[Records drawn from a dataset]
§ §
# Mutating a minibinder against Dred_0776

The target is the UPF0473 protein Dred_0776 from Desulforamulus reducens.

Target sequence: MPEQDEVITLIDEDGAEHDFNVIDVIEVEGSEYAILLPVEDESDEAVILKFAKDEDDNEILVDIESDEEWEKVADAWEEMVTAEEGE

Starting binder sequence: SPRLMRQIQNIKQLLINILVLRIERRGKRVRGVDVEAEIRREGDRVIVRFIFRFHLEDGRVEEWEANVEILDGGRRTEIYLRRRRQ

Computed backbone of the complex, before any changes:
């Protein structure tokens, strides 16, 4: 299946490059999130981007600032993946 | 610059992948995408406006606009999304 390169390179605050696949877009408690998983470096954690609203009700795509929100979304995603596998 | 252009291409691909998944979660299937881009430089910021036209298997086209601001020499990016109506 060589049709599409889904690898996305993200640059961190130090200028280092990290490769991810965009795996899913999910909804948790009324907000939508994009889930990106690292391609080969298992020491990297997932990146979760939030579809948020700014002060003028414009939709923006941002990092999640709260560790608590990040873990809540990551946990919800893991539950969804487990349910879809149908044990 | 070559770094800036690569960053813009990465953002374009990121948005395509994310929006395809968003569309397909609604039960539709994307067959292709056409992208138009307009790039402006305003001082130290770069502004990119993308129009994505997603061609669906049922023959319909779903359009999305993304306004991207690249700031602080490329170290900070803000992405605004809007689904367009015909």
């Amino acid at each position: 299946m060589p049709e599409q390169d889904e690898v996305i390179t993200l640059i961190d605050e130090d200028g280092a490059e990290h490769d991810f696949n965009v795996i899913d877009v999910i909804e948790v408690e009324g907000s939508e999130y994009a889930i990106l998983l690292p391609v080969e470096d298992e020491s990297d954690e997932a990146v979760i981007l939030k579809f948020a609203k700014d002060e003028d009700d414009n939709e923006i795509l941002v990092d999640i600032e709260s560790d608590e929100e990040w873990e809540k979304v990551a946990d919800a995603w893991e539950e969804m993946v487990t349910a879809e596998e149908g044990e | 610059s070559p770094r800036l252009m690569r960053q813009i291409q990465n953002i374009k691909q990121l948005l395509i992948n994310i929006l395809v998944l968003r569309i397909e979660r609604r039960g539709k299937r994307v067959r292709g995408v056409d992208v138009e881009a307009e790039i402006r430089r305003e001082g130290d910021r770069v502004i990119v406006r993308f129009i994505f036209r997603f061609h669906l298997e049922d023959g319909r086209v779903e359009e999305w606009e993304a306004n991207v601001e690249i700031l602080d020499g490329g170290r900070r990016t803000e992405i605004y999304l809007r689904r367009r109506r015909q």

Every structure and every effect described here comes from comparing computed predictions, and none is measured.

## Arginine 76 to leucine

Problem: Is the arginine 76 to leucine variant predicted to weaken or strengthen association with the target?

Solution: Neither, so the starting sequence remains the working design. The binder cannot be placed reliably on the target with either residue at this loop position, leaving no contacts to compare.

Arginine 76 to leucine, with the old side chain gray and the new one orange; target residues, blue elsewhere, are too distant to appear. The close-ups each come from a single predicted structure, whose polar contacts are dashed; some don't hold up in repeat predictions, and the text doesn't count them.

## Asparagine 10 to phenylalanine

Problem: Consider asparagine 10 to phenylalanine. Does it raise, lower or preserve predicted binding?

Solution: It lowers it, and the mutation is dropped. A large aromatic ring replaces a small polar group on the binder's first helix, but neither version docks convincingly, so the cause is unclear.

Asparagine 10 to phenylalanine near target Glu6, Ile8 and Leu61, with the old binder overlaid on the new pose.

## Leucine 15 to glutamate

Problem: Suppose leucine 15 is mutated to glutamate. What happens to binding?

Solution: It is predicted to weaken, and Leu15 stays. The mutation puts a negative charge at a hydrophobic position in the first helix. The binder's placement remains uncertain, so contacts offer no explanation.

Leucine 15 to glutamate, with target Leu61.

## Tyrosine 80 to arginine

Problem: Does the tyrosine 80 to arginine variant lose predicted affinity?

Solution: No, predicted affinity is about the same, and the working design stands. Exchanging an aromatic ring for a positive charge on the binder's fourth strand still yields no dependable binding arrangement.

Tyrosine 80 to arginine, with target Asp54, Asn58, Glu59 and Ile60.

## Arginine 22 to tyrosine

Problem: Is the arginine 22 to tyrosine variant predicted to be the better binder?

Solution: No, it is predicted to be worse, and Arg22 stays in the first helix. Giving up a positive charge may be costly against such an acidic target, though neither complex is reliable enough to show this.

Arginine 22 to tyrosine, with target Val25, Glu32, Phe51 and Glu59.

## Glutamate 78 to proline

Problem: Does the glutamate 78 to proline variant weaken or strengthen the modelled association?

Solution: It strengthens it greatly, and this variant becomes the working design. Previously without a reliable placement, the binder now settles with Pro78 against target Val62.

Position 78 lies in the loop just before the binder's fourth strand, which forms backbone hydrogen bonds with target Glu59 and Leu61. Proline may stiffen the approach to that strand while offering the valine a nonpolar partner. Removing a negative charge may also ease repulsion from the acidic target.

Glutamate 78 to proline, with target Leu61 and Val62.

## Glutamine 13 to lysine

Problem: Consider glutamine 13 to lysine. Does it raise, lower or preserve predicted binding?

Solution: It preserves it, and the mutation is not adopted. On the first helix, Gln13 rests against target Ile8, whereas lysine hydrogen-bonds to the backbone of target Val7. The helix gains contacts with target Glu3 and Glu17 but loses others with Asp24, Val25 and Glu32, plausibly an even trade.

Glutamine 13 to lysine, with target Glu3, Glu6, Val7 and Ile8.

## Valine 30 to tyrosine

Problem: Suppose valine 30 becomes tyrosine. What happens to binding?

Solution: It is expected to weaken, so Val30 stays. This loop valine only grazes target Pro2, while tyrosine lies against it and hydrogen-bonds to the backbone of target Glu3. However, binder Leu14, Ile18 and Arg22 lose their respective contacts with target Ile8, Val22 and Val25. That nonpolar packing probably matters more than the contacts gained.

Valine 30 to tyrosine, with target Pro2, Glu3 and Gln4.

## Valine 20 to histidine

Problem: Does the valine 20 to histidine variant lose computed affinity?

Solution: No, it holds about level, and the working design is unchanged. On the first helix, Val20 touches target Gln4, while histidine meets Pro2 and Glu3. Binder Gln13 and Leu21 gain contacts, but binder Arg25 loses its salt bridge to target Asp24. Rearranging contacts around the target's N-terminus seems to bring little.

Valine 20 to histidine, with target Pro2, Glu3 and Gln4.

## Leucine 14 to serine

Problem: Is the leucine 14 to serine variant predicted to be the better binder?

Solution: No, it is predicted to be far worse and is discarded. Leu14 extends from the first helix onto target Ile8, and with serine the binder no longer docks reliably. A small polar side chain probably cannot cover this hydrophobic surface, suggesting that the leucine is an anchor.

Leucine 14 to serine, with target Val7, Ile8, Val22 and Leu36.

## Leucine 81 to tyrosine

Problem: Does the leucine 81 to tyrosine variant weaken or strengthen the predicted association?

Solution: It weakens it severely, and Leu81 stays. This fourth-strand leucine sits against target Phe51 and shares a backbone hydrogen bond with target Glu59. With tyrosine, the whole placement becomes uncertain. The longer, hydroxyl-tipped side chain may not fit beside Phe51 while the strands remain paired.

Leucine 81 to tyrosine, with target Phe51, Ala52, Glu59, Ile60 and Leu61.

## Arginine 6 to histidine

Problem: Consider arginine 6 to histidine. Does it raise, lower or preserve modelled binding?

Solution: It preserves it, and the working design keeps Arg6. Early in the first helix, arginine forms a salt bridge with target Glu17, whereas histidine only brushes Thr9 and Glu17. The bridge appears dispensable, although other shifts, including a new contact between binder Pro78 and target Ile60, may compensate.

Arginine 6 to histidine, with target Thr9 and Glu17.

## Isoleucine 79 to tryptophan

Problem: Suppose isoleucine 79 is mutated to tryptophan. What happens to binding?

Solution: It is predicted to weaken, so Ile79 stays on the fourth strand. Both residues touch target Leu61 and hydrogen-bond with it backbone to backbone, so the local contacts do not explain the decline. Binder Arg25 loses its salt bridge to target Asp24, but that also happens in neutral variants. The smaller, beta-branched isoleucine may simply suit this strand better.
§ §
Pull together all lines from the data that mention the word "whereas".

** Output for this task **
Solution: It preserves it, and the mutation is not adopted. On the first helix, Gln13 rests against target Ile8, whereas lysine hydrogen-bonds to the backbone of target Val7. The helix gains contacts with target Glu3 and Glu17 but loses others with Asp24, Val25 and Glu32, plausibly an even trade.
Solution: It preserves it, and the working design keeps Arg6. Early in the first helix, arginine forms a salt bridge with target Glu17, whereas histidine only brushes Thr9 and Glu17. The bridge appears dispensable, although other shifts, including a new contact between binder Pro78 and target Ile60, may compensate.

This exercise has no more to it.